In the Dominican Republic, the species inhabits dense undergrowth in montane forest, especially in ravines and along streams. C. f. frugivorus was mostly found below 600 m but C. f. neibae can range up to or above 2000 m. C. f. abbottis habitat on Gonâve was semi-arid scrublands near sea level.

==Behavior==
===Movement===

The eastern chat-tanager is a year-round resident throughout its range. It is secretive and usually encountered on or near the ground.

===Feeding===

The eastern chat-tanager forages on or near the ground, usually in pairs. Its diet is mostly insects and other invertebrates with a small amount of fruit.

===Breeding===

The eastern chat-tanager's breeding season is thought to be May to July.
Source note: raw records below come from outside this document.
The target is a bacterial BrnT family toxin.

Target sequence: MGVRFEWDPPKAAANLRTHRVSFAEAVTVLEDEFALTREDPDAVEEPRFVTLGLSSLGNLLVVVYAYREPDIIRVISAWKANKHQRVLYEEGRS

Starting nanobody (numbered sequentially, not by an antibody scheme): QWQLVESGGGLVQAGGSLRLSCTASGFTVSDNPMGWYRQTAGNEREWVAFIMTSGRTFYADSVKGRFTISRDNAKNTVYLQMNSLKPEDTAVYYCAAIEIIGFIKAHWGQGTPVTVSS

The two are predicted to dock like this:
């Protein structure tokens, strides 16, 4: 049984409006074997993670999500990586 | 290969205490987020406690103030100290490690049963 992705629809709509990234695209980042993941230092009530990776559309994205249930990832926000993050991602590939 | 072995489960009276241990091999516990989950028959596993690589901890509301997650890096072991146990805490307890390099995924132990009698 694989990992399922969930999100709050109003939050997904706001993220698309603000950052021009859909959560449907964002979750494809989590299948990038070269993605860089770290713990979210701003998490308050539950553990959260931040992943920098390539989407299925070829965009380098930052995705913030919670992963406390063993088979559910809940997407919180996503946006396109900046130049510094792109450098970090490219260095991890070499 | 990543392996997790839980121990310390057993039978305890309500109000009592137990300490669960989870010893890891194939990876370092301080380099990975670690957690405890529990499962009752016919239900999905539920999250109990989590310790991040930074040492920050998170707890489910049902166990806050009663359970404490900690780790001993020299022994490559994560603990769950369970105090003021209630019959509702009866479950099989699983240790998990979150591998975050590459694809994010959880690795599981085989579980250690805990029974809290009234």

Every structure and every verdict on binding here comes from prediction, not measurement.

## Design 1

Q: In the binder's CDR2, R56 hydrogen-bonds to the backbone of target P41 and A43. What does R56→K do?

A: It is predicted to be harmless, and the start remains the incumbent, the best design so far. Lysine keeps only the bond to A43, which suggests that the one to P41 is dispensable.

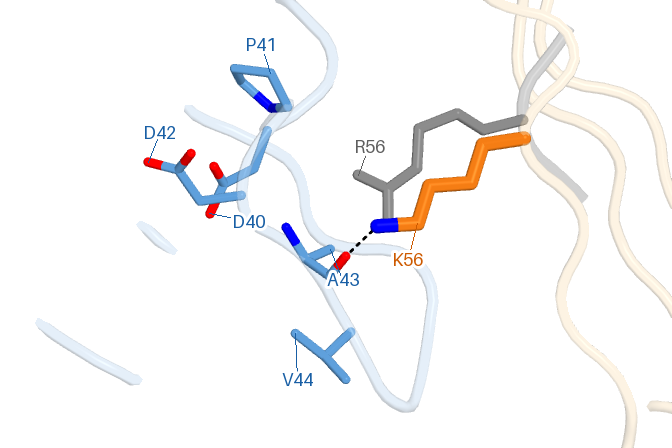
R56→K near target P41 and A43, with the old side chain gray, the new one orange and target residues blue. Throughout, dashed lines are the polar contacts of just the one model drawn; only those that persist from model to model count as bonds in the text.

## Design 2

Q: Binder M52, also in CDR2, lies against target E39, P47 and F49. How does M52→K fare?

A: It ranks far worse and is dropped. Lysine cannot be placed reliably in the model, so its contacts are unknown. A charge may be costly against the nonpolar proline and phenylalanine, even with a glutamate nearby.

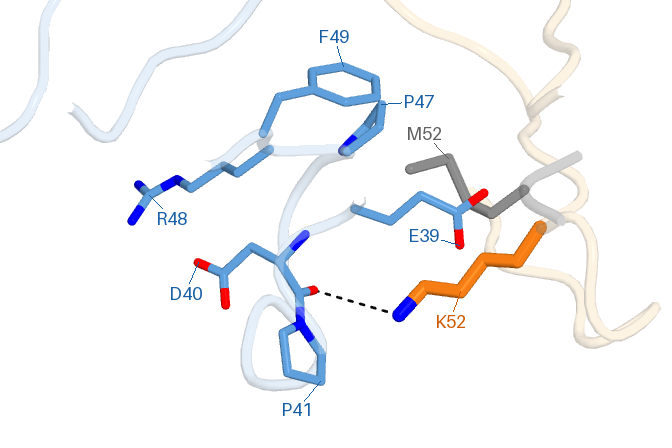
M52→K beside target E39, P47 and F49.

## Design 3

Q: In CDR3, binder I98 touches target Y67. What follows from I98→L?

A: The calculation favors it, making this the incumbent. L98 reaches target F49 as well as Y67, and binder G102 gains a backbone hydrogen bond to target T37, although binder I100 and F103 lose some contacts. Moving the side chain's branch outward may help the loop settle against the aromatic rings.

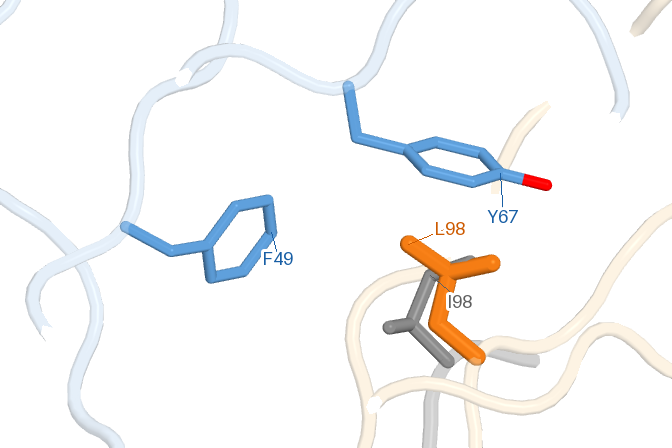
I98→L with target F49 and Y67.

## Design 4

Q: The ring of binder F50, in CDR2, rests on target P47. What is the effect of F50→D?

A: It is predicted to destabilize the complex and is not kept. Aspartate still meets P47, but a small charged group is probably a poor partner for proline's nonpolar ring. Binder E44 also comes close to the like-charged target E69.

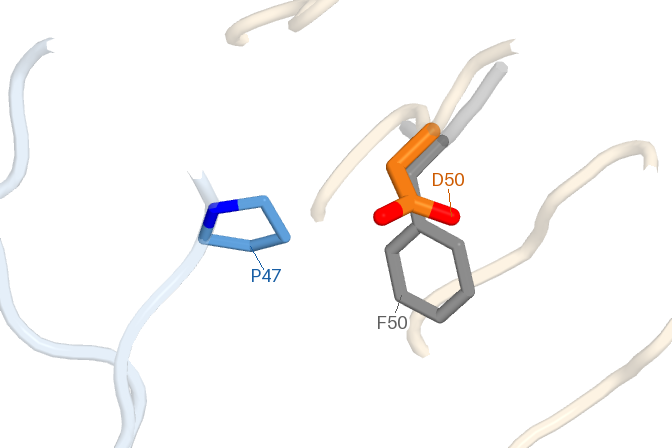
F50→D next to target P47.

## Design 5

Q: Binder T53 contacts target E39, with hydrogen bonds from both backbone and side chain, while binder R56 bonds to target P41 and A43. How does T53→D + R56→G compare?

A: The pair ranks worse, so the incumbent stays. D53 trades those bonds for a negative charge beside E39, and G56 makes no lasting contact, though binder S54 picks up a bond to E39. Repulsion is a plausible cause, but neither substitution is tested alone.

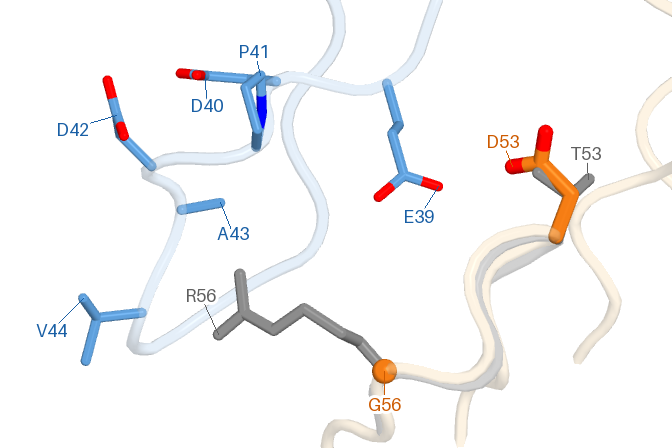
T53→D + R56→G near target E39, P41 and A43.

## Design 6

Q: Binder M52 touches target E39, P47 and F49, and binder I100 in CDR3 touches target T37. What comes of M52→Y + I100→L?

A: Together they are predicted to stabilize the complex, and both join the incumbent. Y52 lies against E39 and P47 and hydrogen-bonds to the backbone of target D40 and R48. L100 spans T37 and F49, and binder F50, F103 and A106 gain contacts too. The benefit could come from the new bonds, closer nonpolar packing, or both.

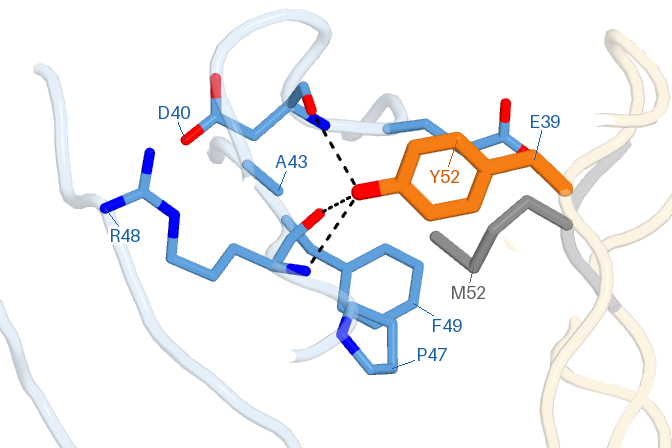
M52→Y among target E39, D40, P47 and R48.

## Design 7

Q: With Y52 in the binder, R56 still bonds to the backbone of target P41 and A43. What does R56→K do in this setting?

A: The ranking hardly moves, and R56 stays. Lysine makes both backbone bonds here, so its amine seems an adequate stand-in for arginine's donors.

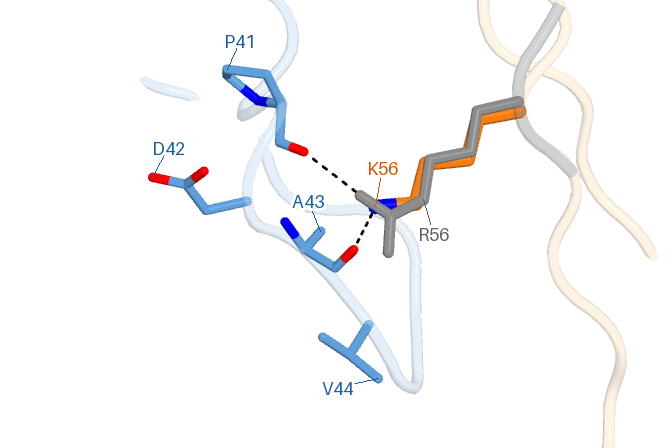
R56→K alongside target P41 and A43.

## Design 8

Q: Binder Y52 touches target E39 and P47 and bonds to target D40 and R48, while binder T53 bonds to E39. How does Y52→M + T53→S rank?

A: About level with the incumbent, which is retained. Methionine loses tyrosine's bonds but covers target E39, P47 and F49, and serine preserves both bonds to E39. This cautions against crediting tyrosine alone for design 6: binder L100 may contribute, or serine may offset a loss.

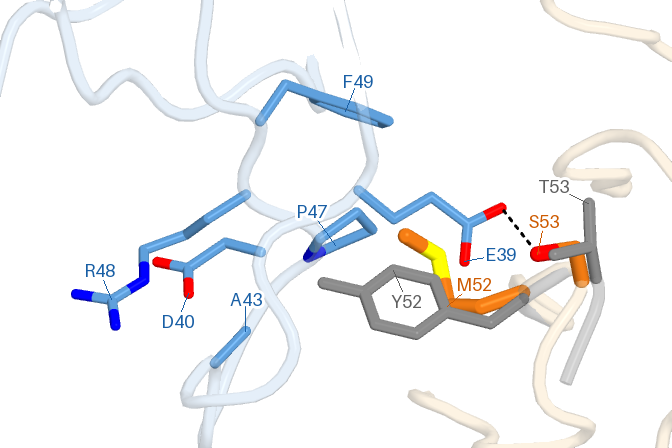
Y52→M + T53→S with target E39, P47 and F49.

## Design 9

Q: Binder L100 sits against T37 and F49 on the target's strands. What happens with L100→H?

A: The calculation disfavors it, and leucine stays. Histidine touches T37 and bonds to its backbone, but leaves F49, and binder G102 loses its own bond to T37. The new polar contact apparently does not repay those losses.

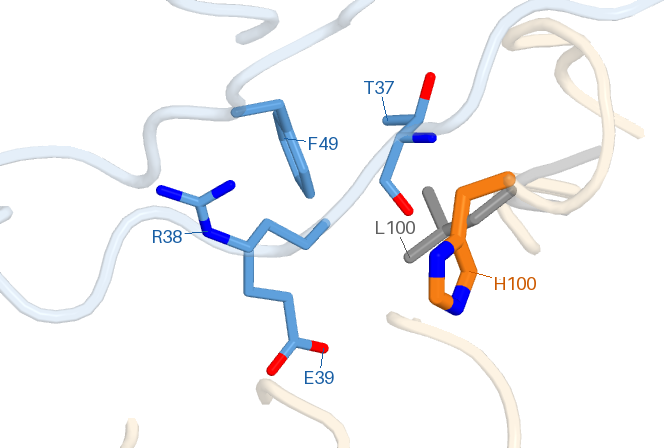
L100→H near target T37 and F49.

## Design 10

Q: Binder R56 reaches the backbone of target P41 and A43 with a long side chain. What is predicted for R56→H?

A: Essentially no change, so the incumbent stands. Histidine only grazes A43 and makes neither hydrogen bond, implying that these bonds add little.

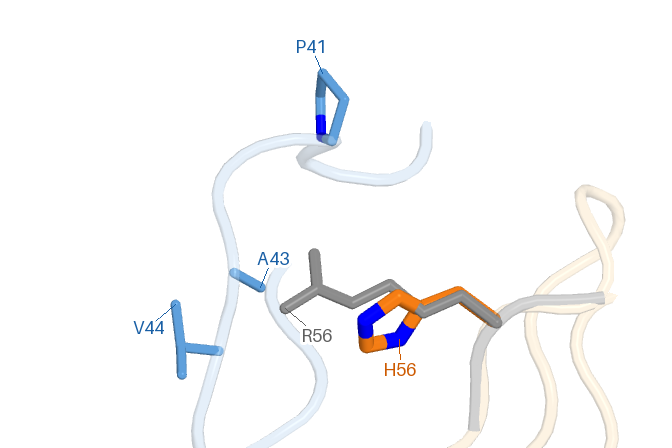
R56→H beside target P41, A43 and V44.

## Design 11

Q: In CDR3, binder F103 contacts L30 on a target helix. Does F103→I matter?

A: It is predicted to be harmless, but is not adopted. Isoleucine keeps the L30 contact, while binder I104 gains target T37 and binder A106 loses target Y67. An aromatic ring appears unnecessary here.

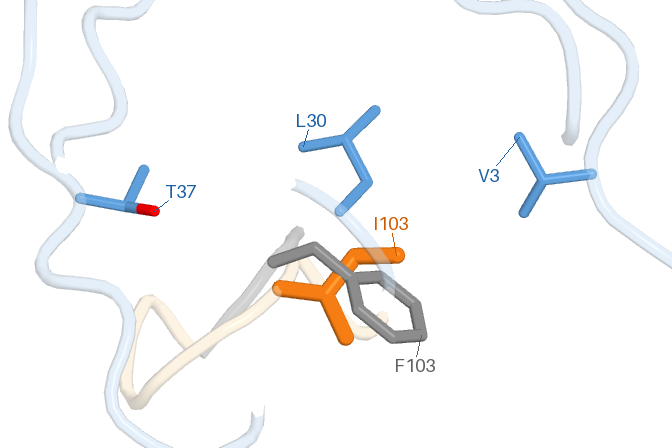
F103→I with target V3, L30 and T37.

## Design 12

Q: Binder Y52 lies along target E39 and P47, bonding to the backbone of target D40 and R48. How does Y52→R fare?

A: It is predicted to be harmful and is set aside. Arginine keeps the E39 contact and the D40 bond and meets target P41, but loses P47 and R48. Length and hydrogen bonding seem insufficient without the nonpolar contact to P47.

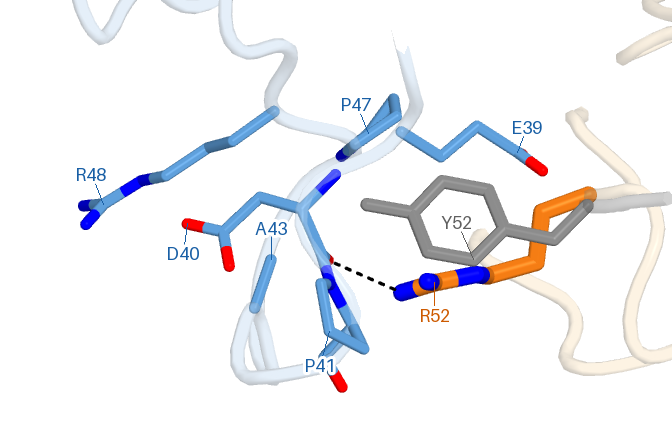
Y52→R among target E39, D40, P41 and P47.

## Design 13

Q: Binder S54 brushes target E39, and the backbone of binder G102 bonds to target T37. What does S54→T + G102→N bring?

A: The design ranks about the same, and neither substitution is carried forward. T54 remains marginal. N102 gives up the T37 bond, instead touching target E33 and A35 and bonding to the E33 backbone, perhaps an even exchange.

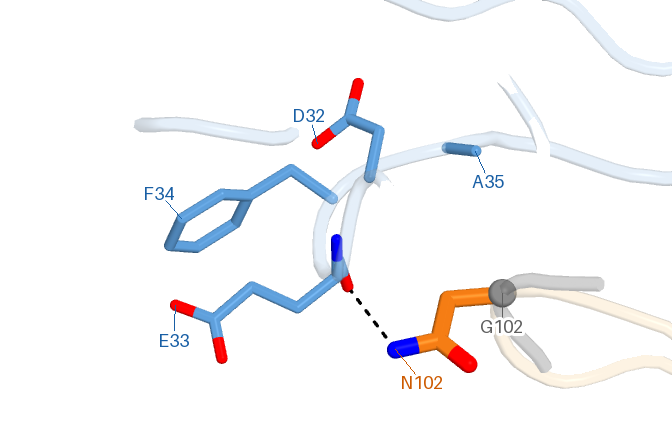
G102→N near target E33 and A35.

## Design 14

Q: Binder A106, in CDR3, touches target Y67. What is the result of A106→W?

Almost nothing is known about its breeding biology. Only one nest has been found; it was cup shaped, placed in a fern by a blackberry Rubus patch, and contained one egg.

===Vocalization===

Both sexes of the eastern chat-tanager sing, usually at dawn. The species is "regarded as among the finest [singers] on Hispaniola". The nominate subspecies' song is "a low slurred or whistled 'swerp, swerp, chip, chip, chip...'" and that of C. f. neibae is "weet-weet-werp chip-cheep-sweet...". Both make "a sharp 'chin chin chin'" call.

==Status==

The IUCN has assessed the eastern chat-tanager as Near Threatened. It has a moderate sized range and its estimated population of 10,000 to 16,700 mature individuals is believed to be decreasing. The main threats are logging and conversion of habitat to agriculture. It is considered rare to locally common, but " relatively little of the species' habitat lies within protected areas".